Based on the evidence provided by the parties, the Court declines to disturb plaintiff’s choice of forum. Because the forum-selection clause in plaintiff’s employment contract does not bear on defendant’s Motion to Transfer Venue, the Court gives plaintiff’s choice of her home forum — the Eastern District of Pennsylvania — substantial weight, particularly in light of the Court’s finding that the operative facts occurred in both the Eastern District of New Jersey and the District of New Jersey. Moreover, the Court concludes there is little merit to defendant’s arguments that transfer is necessary because of the enforceability of a potential judgment, the respective courts’ familiarity with state law, or New Jersey’s interest in deciding local controversies. Defendant’s argument in favor of transfer therefore comes down to considerations of practicality and convenience, factors which have negligible import given the proximity of the two districts and the lack of evidence that witnesses and/or documents would be unavailable in the Eastern District of Pennsylvania.

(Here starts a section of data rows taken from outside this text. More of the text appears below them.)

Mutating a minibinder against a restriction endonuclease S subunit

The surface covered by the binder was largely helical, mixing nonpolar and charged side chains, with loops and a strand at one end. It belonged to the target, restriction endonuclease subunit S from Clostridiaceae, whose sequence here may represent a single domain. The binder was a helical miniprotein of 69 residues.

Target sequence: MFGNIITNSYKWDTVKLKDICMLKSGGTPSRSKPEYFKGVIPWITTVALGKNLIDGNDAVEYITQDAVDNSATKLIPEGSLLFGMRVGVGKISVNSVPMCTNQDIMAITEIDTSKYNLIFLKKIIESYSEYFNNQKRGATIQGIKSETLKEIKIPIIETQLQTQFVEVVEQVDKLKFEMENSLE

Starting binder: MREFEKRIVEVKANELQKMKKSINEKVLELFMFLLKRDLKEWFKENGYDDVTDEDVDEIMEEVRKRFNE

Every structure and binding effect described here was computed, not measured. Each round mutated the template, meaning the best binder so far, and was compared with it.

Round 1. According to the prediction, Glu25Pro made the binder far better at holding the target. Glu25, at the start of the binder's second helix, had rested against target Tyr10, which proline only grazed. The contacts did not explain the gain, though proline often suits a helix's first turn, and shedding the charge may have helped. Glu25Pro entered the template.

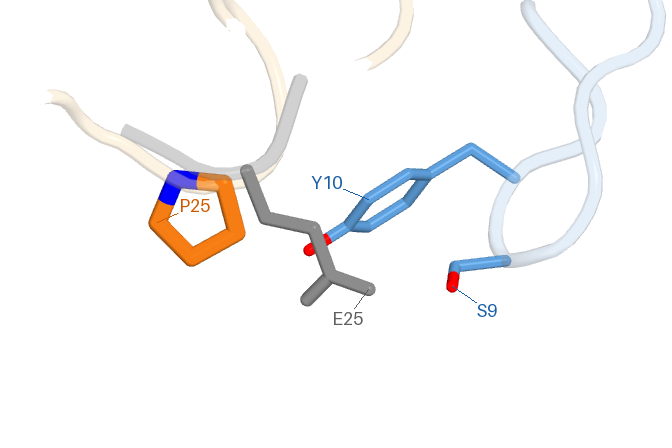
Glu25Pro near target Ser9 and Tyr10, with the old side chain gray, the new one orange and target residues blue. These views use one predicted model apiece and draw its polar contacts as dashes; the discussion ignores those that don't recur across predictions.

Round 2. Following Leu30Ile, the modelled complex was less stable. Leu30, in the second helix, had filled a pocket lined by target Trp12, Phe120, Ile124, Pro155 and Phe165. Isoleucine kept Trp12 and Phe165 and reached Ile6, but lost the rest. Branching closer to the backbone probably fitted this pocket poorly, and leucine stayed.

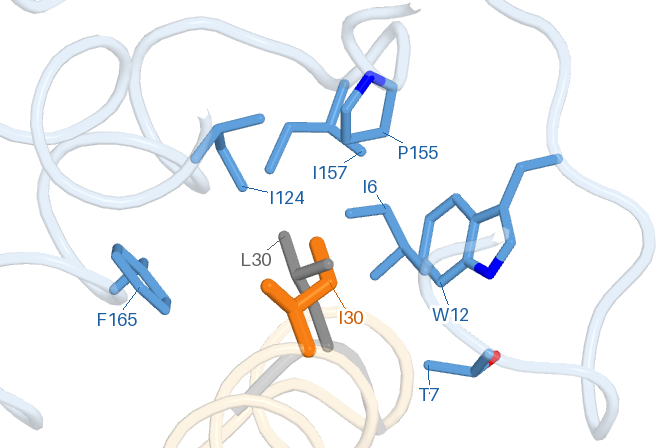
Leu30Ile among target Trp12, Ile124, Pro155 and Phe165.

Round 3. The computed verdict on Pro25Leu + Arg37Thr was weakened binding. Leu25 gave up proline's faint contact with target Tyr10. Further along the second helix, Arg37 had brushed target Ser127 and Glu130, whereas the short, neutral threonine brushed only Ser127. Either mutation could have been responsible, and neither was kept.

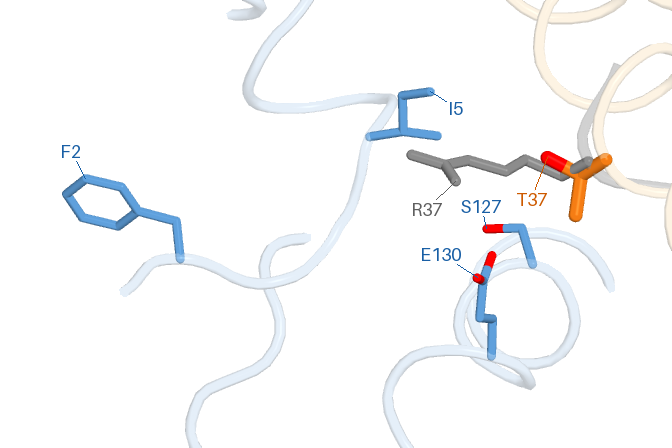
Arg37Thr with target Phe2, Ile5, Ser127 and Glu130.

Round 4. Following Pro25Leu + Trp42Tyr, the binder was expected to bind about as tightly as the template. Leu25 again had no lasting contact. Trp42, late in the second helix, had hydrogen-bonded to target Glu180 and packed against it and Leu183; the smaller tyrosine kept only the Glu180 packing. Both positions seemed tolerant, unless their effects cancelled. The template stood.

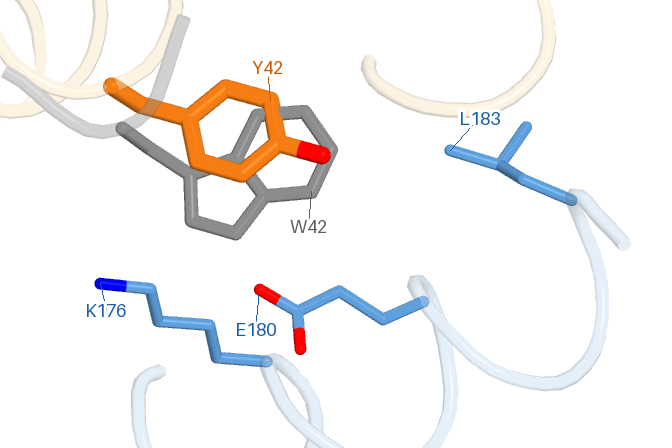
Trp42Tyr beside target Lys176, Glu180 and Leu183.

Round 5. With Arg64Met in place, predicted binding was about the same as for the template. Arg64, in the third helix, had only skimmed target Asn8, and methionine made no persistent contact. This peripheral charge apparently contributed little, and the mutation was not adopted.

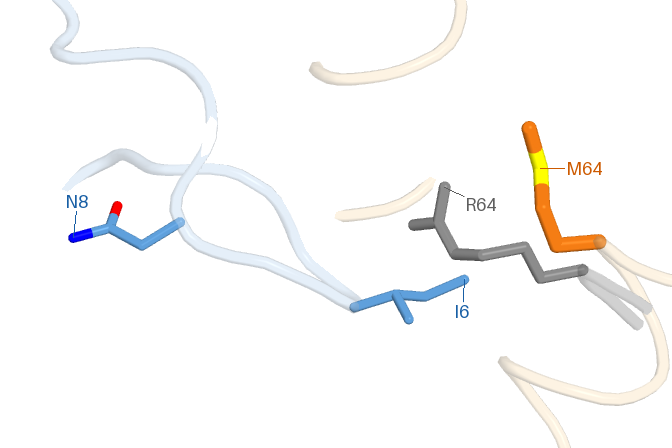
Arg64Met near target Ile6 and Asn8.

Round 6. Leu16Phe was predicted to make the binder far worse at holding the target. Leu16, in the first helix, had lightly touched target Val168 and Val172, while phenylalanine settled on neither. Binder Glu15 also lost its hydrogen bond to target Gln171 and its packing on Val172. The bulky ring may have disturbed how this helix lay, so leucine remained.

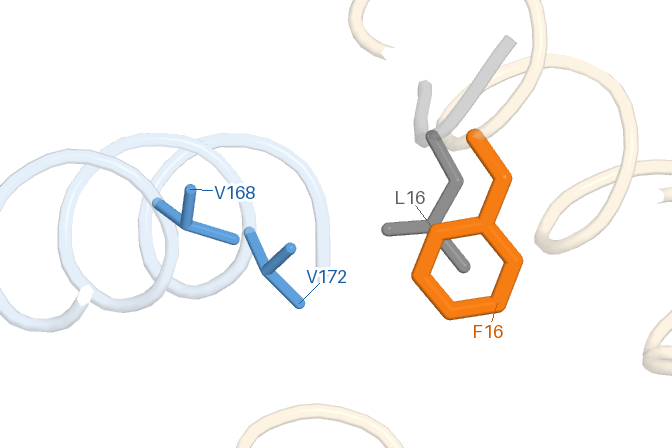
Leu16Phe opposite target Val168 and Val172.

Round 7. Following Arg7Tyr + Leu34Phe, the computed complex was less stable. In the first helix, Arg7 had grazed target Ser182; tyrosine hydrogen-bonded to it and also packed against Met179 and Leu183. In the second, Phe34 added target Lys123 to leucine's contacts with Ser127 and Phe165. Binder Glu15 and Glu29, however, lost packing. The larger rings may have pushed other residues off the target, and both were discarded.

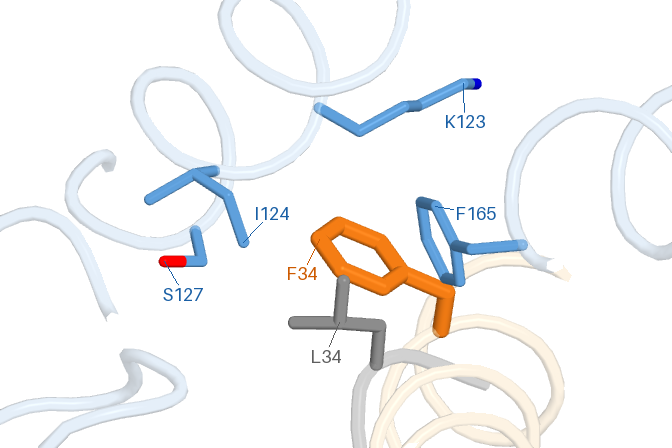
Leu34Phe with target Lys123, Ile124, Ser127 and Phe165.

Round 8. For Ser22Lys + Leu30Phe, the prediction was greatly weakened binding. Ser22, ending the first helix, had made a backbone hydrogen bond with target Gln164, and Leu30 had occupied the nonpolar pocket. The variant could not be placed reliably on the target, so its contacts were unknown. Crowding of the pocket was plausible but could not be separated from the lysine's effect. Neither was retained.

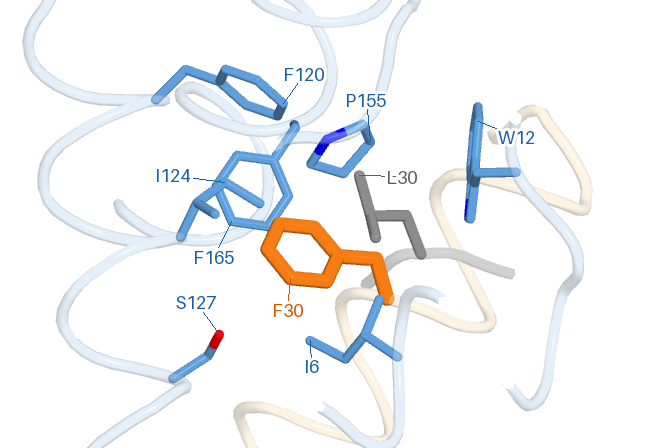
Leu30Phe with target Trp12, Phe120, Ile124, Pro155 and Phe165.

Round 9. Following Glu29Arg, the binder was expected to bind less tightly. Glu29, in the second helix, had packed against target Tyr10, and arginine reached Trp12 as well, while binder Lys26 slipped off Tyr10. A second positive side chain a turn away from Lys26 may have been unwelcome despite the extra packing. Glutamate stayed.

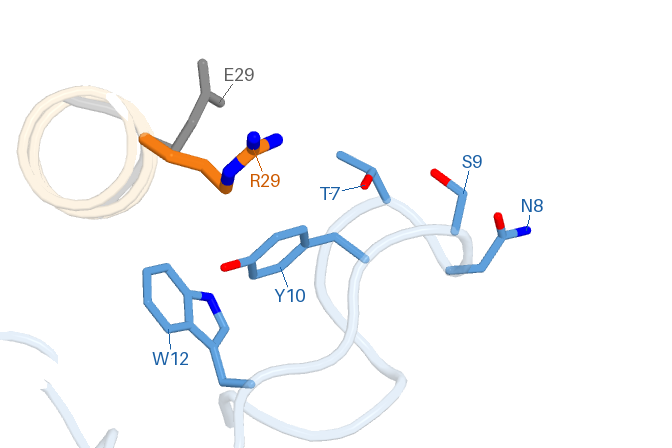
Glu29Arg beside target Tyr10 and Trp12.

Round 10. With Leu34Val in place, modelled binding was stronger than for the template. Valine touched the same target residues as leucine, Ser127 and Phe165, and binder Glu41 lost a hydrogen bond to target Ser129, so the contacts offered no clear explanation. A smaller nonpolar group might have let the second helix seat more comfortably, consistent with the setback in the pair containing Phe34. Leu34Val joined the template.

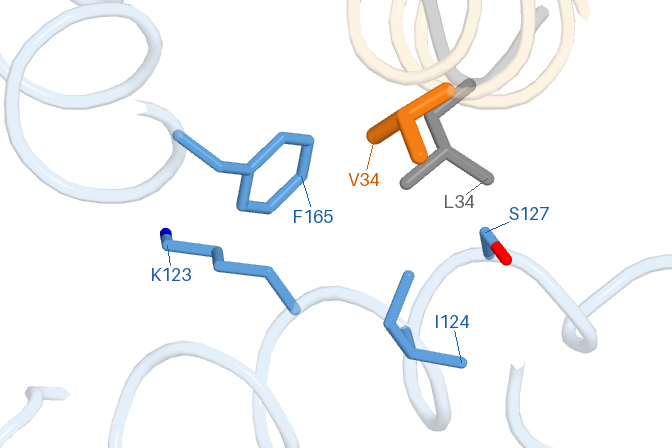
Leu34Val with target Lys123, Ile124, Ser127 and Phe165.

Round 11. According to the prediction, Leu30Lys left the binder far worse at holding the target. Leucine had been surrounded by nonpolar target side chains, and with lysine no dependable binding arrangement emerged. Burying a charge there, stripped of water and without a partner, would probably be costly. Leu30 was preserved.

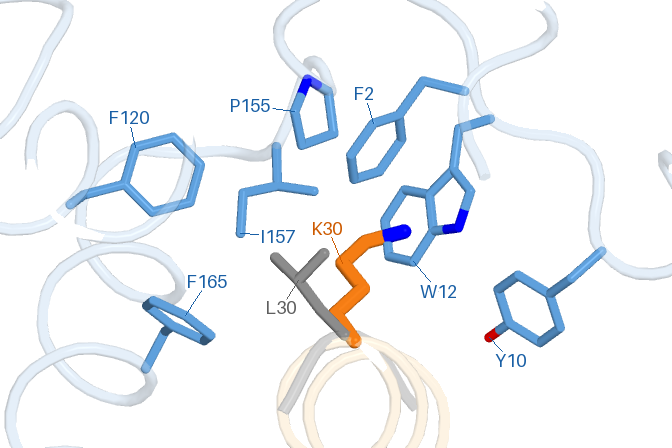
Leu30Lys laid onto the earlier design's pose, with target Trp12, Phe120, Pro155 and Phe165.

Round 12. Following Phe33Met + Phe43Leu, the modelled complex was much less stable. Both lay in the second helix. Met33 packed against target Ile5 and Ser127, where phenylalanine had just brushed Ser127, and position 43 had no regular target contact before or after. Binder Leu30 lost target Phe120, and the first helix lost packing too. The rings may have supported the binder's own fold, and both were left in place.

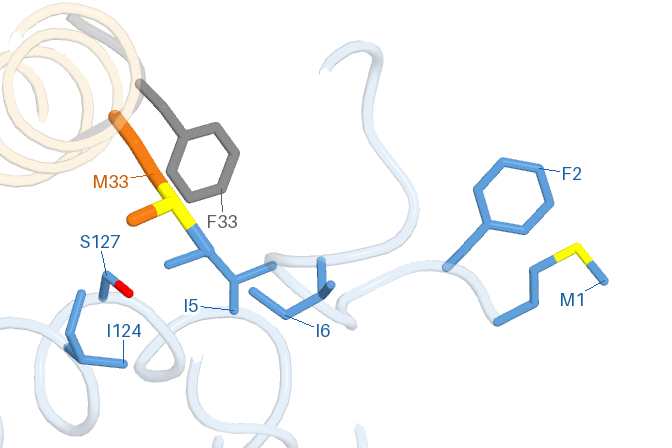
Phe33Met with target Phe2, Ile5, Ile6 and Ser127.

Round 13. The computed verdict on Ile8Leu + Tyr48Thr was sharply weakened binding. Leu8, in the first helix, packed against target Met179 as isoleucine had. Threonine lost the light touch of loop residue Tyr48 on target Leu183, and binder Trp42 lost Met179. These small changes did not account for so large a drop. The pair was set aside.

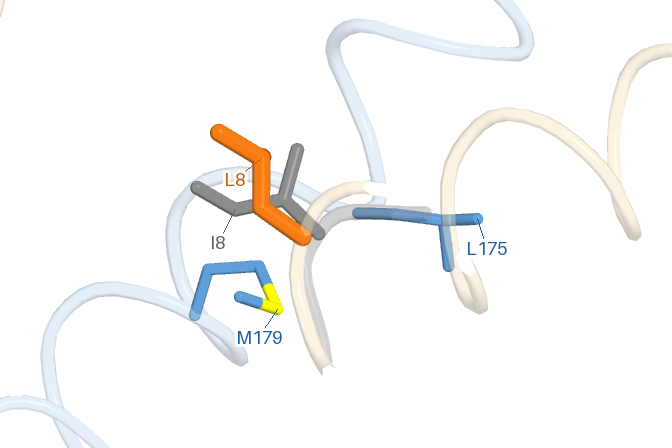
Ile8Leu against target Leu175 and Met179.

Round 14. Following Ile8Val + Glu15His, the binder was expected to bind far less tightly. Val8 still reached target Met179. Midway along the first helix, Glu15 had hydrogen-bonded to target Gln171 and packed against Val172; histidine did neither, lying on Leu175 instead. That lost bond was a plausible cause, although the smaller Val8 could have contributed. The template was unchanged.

After considering the private and public factors, the Court concludes that a transfer of venue is not in the interest of justice. For all the foregoing reasons, the Court denies defendant’s Motion to Transfer Venue. An appropriate order follows.


AND NOW, this 6th day of December, 2013, in consideration of Defendant’s Motion to Transfer Venue, or, in the Alternative, Partial Motion to Dismiss (Document No. 12, filed August 28, 2013), construed by the Court as a Motion to Transfer Venue, Plaintiff’s Motion in Opposition to Defendant’s Motion to Transfer of Venue, or in the Alternative, Partial Motion to Dismiss (Document No. 13, filed September 10, 2013), and Reply Memorandum of Law in Further Support of Defendant’s Motion to Transfer Venue, or in the Alternative, Partial Motion to Dismiss (Document No. 18, filed September 23, 2013), for the reasons set forth in the attached Memorandum dated December 6, 2013, it is ORDERED that defendant’s Motion to Transfer Venue is DENIED. The Alternative Partial Motion to Dismiss was previously denied as moot by reason of the filing of the Amended Complaint.[5]

IT IS FURTHER ORDERED that defendant shall file and serve an answer or other response to plaintiff’s Amended Complaint within fourteen (14) days of the entry of this Order. Two copies of the response shall by served on the Court (Chambers, Room 12613) when the original is filed.

IT IS FURTHER ORDERED that a preliminary pretrial conference will be scheduled by the Court in due course.